GIVEN ENTRIES:
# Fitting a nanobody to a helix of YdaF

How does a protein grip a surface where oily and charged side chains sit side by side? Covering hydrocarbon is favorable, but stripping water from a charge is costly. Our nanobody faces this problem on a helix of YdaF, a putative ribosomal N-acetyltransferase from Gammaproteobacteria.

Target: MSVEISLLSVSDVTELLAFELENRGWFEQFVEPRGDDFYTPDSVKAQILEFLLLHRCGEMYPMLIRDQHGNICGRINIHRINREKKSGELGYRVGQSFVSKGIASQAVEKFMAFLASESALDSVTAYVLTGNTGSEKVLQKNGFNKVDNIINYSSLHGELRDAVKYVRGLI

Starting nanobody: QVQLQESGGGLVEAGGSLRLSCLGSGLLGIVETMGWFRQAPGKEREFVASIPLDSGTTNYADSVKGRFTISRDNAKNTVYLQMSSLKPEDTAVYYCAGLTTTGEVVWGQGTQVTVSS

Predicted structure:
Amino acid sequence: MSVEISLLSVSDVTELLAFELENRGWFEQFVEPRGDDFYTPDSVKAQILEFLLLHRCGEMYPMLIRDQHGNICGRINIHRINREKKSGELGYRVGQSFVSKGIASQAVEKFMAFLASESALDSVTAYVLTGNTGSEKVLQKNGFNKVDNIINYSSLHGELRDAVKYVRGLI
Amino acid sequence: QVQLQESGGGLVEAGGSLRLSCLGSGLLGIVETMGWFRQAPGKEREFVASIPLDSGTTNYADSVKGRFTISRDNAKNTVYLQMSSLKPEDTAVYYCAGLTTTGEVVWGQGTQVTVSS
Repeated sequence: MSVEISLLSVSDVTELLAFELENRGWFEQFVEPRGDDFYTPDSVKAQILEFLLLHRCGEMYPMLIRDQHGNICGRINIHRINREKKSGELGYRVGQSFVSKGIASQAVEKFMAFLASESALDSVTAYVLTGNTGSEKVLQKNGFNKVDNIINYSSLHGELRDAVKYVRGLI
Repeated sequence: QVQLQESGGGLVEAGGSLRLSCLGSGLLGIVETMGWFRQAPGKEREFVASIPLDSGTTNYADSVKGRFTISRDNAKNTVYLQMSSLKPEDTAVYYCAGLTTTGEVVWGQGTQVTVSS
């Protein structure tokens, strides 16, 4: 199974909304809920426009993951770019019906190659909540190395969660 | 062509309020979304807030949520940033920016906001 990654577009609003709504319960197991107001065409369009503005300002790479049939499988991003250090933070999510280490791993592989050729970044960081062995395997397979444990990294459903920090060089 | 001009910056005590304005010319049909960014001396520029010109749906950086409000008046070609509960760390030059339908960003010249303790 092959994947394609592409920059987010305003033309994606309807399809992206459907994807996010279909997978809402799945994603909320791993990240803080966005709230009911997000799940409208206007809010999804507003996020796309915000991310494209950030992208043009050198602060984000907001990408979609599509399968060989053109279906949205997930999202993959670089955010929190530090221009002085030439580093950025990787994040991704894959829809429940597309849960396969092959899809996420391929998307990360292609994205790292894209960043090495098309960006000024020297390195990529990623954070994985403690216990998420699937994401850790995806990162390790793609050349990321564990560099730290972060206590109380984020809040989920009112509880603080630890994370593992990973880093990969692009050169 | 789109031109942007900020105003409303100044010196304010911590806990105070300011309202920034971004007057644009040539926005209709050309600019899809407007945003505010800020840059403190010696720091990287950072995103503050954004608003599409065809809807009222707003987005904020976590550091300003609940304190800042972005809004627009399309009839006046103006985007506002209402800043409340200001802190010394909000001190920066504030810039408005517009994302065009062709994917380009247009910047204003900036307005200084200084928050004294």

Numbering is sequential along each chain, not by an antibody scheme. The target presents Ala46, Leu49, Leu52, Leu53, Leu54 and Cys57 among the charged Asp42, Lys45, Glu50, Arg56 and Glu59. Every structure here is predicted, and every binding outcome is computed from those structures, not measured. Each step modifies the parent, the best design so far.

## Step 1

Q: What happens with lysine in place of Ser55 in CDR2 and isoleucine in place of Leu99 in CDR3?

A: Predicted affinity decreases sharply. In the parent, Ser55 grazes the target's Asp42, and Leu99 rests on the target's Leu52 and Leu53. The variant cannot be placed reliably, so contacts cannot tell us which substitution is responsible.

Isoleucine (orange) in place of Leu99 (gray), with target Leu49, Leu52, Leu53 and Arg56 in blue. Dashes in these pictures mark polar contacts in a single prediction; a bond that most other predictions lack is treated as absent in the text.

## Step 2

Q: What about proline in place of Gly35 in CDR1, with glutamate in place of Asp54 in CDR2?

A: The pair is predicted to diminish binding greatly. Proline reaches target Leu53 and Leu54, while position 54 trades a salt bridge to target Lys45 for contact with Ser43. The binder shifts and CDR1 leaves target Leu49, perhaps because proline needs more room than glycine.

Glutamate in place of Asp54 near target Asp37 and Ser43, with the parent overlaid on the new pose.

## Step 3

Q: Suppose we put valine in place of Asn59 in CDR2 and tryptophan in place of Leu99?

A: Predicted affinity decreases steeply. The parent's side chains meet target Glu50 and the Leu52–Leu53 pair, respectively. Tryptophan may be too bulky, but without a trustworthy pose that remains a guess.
--
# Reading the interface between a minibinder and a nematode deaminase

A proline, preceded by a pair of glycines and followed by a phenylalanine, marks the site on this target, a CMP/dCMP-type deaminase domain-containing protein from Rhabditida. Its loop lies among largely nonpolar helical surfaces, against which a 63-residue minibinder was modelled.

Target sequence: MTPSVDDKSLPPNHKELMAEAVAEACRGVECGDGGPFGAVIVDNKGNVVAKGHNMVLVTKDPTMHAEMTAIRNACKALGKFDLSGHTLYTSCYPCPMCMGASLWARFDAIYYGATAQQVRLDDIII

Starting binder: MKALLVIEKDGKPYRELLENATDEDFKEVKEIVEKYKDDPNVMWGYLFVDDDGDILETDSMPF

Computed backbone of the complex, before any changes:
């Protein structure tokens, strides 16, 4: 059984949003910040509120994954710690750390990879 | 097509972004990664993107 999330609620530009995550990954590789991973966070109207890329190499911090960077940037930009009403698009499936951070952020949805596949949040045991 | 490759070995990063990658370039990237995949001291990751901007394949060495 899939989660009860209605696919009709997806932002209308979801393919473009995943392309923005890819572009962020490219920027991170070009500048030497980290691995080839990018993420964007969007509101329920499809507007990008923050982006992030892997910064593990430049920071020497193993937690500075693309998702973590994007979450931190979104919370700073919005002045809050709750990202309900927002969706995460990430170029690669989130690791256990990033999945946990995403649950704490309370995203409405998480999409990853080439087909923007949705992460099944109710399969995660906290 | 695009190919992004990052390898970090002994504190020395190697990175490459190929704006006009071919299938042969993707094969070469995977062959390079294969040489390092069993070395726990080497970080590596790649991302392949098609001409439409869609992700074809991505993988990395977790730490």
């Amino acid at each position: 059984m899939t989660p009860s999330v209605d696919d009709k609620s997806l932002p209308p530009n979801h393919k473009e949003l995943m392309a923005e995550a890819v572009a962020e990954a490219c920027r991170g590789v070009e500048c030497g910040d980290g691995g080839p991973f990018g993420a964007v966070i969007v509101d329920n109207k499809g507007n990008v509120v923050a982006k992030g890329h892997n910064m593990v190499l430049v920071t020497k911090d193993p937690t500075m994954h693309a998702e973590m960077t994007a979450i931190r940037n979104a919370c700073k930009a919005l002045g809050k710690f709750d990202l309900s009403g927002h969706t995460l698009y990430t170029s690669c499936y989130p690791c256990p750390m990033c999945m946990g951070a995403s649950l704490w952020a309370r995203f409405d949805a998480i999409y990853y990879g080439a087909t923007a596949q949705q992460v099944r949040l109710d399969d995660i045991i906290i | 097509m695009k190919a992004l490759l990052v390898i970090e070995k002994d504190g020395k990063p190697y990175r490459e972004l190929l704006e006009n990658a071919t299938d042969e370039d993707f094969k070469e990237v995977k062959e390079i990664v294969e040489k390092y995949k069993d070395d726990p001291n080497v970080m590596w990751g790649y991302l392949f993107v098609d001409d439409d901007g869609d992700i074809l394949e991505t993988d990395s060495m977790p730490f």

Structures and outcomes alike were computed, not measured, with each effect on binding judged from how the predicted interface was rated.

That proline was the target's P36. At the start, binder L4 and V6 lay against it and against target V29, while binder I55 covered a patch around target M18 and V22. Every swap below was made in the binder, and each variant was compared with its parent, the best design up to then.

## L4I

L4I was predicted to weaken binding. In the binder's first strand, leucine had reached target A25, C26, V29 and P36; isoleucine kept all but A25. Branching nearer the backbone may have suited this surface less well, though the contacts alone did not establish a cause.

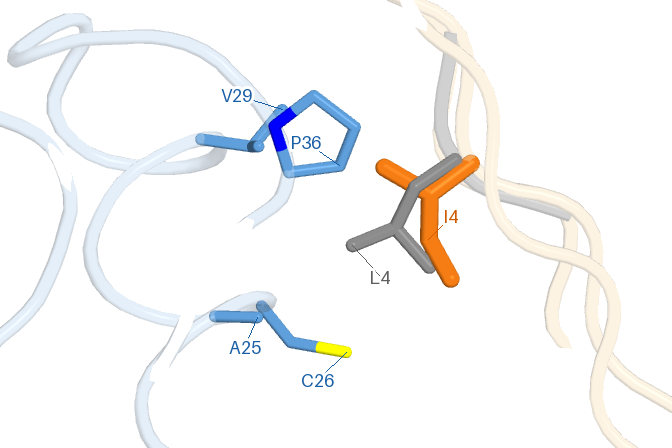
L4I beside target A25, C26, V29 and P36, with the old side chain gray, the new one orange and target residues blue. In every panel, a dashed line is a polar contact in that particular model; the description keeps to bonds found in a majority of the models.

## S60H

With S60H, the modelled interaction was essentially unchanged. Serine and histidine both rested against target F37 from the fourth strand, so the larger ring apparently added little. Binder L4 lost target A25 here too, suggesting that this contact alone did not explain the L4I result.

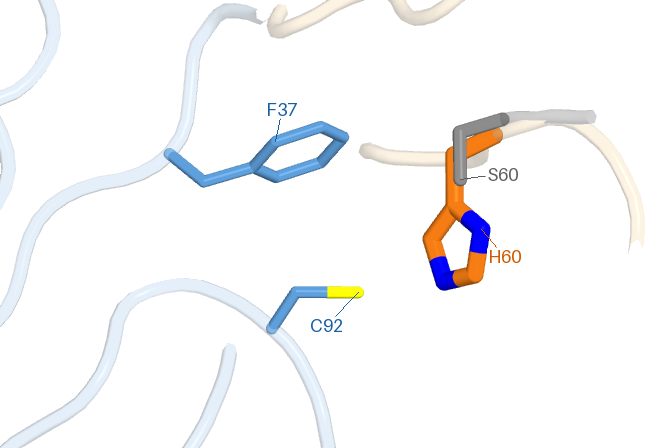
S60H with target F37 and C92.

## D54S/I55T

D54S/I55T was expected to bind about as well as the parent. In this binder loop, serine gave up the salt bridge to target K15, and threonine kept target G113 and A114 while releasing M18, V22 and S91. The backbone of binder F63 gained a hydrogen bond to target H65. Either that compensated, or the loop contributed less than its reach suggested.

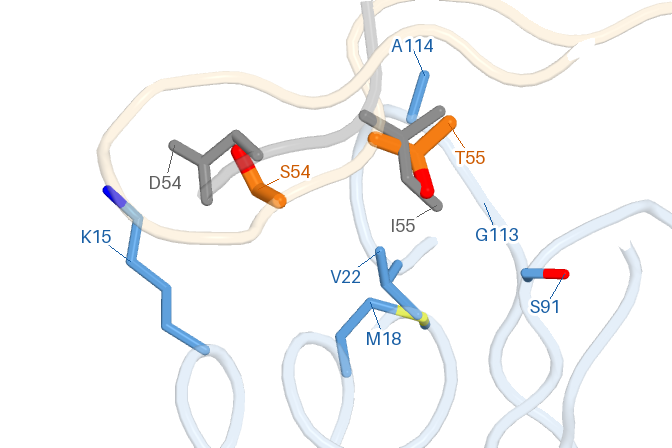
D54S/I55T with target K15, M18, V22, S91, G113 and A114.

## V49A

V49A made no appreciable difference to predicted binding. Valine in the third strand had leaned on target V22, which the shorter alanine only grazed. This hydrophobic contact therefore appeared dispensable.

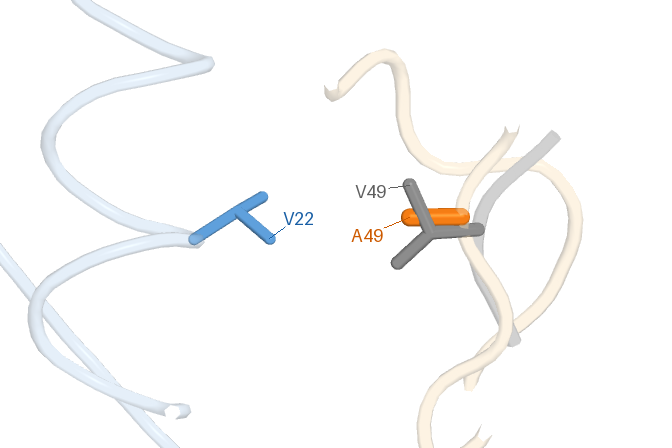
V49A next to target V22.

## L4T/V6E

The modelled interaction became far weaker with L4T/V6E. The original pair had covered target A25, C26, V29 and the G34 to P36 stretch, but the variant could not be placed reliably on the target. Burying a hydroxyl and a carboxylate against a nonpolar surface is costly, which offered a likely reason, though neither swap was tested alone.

TASK:
Of the entries above, transcribe exactly those lines that fall between the line containing "Q: Suppose we" and the line containing "A: Predicted affinity decreases steeply.", together with those two lines.

TASK RESULT:
Q: Suppose we put valine in place of Asn59 in CDR2 and tryptophan in place of Leu99?

A: Predicted affinity decreases steeply. The parent's side chains meet target Glu50 and the Leu52–Leu53 pair, respectively. Tryptophan may be too bulky, but without a trustworthy pose that remains a guess.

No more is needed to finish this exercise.